Week 5 – Alien

Image result for h.r. giger alien
concept art

People are often surprised to hear that Alien is not only my favorite horror film, but my favorite film of all films ever. There are several personal reasons for this, but critically speaking (i.e, most relevant to this course), I find its fluid intersections of gender, sexuality, eroticism, otherness, and capitalist exploitation fascinating. Particularly fascinating is that these intersections are catalyzed by body horror. The plot is quite simple, the characters somewhat flat, but visually, atmospherically, and sonically the film is stunning. I’m taken with the viscerality and complexity of the cinematography and imagery, especially H.R. Giger’s concept for the creature. I think Alien is a film that, to quote Hurley in “Reading Like an Alien,” illustrates “what the horror film can accomplish that other genres cannot.”
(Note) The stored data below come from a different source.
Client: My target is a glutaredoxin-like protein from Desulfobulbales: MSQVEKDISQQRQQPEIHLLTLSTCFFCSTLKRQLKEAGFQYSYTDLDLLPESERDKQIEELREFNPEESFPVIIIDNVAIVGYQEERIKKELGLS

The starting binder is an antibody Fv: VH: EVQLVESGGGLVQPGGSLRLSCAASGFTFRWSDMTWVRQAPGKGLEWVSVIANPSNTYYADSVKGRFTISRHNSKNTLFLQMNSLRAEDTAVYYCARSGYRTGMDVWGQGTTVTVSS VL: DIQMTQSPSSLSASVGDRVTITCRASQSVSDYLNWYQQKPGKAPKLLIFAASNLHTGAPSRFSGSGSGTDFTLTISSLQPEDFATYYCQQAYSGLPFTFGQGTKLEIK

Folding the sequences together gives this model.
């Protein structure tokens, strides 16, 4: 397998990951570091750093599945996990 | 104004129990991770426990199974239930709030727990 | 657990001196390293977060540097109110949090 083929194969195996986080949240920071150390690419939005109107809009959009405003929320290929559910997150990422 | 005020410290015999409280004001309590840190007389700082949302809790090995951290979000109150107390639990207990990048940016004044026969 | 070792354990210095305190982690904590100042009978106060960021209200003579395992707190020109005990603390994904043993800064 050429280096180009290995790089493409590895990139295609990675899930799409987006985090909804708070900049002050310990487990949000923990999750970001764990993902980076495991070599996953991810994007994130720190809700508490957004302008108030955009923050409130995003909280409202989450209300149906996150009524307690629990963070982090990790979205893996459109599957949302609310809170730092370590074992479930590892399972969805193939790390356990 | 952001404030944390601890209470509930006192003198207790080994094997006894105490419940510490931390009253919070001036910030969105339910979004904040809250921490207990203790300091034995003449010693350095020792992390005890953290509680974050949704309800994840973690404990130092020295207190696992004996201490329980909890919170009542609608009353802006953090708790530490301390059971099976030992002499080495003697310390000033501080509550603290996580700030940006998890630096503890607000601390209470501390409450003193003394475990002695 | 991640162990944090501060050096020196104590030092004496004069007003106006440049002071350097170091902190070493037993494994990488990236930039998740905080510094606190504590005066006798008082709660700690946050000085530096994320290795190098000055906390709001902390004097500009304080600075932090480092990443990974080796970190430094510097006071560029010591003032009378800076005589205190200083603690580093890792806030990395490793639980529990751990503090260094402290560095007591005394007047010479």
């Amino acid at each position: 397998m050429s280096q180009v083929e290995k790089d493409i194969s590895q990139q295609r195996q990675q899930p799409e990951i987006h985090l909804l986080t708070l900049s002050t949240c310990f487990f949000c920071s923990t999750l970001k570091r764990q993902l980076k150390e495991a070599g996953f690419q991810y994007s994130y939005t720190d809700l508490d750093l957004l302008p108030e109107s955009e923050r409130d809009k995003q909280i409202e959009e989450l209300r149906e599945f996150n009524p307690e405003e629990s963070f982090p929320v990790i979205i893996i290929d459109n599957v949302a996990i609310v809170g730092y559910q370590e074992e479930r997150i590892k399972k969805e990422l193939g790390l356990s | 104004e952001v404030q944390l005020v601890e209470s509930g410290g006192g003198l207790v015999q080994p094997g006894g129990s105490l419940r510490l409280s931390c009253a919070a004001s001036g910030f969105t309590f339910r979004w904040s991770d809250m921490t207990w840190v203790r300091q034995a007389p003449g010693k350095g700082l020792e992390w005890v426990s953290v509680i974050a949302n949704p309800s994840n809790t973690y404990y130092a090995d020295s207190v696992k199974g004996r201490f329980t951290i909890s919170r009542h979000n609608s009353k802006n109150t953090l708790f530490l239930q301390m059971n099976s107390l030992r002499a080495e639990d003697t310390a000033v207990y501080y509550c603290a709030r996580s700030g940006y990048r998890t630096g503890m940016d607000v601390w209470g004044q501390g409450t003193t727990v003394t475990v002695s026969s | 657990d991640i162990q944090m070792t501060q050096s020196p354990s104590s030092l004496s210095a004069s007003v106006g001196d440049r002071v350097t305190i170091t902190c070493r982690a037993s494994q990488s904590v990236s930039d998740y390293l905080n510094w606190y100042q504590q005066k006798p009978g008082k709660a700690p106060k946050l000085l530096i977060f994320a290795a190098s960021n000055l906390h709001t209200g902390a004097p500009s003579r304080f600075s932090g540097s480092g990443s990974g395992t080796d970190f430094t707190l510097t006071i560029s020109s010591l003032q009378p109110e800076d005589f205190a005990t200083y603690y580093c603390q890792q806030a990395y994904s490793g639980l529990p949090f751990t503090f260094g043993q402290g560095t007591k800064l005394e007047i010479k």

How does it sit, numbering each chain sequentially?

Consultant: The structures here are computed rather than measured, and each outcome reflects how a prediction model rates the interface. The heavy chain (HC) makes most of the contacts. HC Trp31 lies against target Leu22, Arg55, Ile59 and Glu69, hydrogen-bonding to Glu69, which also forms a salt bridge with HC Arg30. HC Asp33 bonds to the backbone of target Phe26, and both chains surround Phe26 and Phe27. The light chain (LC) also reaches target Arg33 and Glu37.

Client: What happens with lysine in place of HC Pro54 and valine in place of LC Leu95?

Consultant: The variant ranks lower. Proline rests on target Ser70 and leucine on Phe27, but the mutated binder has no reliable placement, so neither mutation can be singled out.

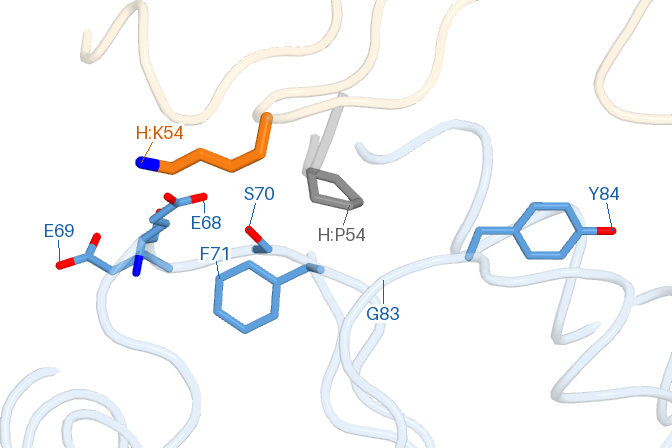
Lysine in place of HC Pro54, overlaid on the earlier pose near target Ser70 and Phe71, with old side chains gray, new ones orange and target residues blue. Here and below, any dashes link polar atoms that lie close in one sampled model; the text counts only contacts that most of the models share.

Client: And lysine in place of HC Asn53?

Due to its formulaic plot structure and its “Final Girl,” Alien has been called a “slasher in space,” and this is in part why it has attracted a lot of psychoanalytically critical attention. It has also been heralded as a feminist film, hence it has attracted a lot of feminist critique as well. As Hurley notes in her article, it is often seen as

a film that merely “pretends” to have a progressive agenda, whose seemingly radical critique of normative social roles and institutions masks an intractable underlying conservatism. For example: Alien seems to purvey a feminist politics by breaking gender stereotyping and offering Ripley as a character who’s tougher, smarter, and more resourceful than all the men in the film. However, this surface veneer of feminism is belied by the film’s deeper and perhaps unconscious level of misogyny.

For example, Ripley goes back for Jonesy, which has been discussed as a maternal act that undermines work done to make her “tougher, smarter, and more resourceful” (I disagree with this, personally). Or, for example, Ripley stripping down to her underwear and the camera’s lingering “gaze” has been considered an objectifying moment.

Image result for ripley cat

Giles and Schneider are both approaching horror from a psychoanalytically informed perspective. Hurley, however, is approaching the film from a posthumanist perspective. You may not be too familiar with posthumanism as a theoretical approach. “Posthuman” is perhaps a misleading term; it’s not so much about looking beyond human beings literally, as in “after humans,” so as much as it is about looking beyond humanistic philosophies, de-hierarchizing and complicating the human-animal-machine distinctions, and de-stabilizing the very concept of “the human.” With this work comes the dismantling of other boundaries, such as heteronormative structures and gender binaries.

The most important early text on posthumanism is How We Became Posthuman by N. Katharine Hayles, which you can read here at Monoskop.

There are two passages from Hurley’s article I find particularly interesting regarding body horror specifically, and I will paste them here to highlight their importance to understanding how one might view horror through a posthumanist lens:

I am also arguing for a reading that collapses the distinction between Alien and human—but only on the terms of allowing for “the human” as an imploded category. The film accomplishes this implosion on many levels, not the least of which is defamiliarizing the human body by eviscerating it. . . .

Alien, like body horror in general, works to disallow human specificity at every level, to evacuate the “human subject” in terms of bodily, species, sexual, and psychological identity. What body horror offers in place of this is a human/not-human subject, a posthuman subject, speculations on alternate logics of identity that rupture and exceed the ones we know. That such alternate identities are usually presented in the “negative” register of horror—that the ruination of the human subject is accomplished graphically and violently—need not, I think, argue for the sadism of the genre and its fans. It might argue instead for a genre without nostalgia, without investment in “the human” as a discrete and stable category, and for a viewer whose pleasure derives from spectacular enactments of the posthuman rather than through mechanisms of identification.

Note her use of the word “spectacular.” Hurley sees the alien body itself is a visceral spectacle, which calls to mind some of Lowenstein’s discussion of Night of the Living Dead in “Fearful Attractions in Film.” Consider ways in which the alien challenges our notion of “the human” and the boundaries between a body and its environment.

Alien has many sequels and prequels of varying quality. Aliens, which we watch in the sci-fi version of this course, has enjoyed a similar critical legacy. The other films have had varying degrees of success, but each has deepened the canonical “lore” surrounding the “xenomorph” (a term coined in Aliens). An fun breakdown of the life cycle can be found here.

I’m super curious about your reaction to Alien from a critical perspective—what you found intellectually thought-provoking, that is, especially in comparison to the films we’ve watched thus far–as well as Hurley’s question of the unique function of horror films in comparison to other forms of art and media. Consider and reconsider that question as we continue our cinematic horror journey.

Please be sure to watch the Director’s Cut of the film, which has several important deleted scenes.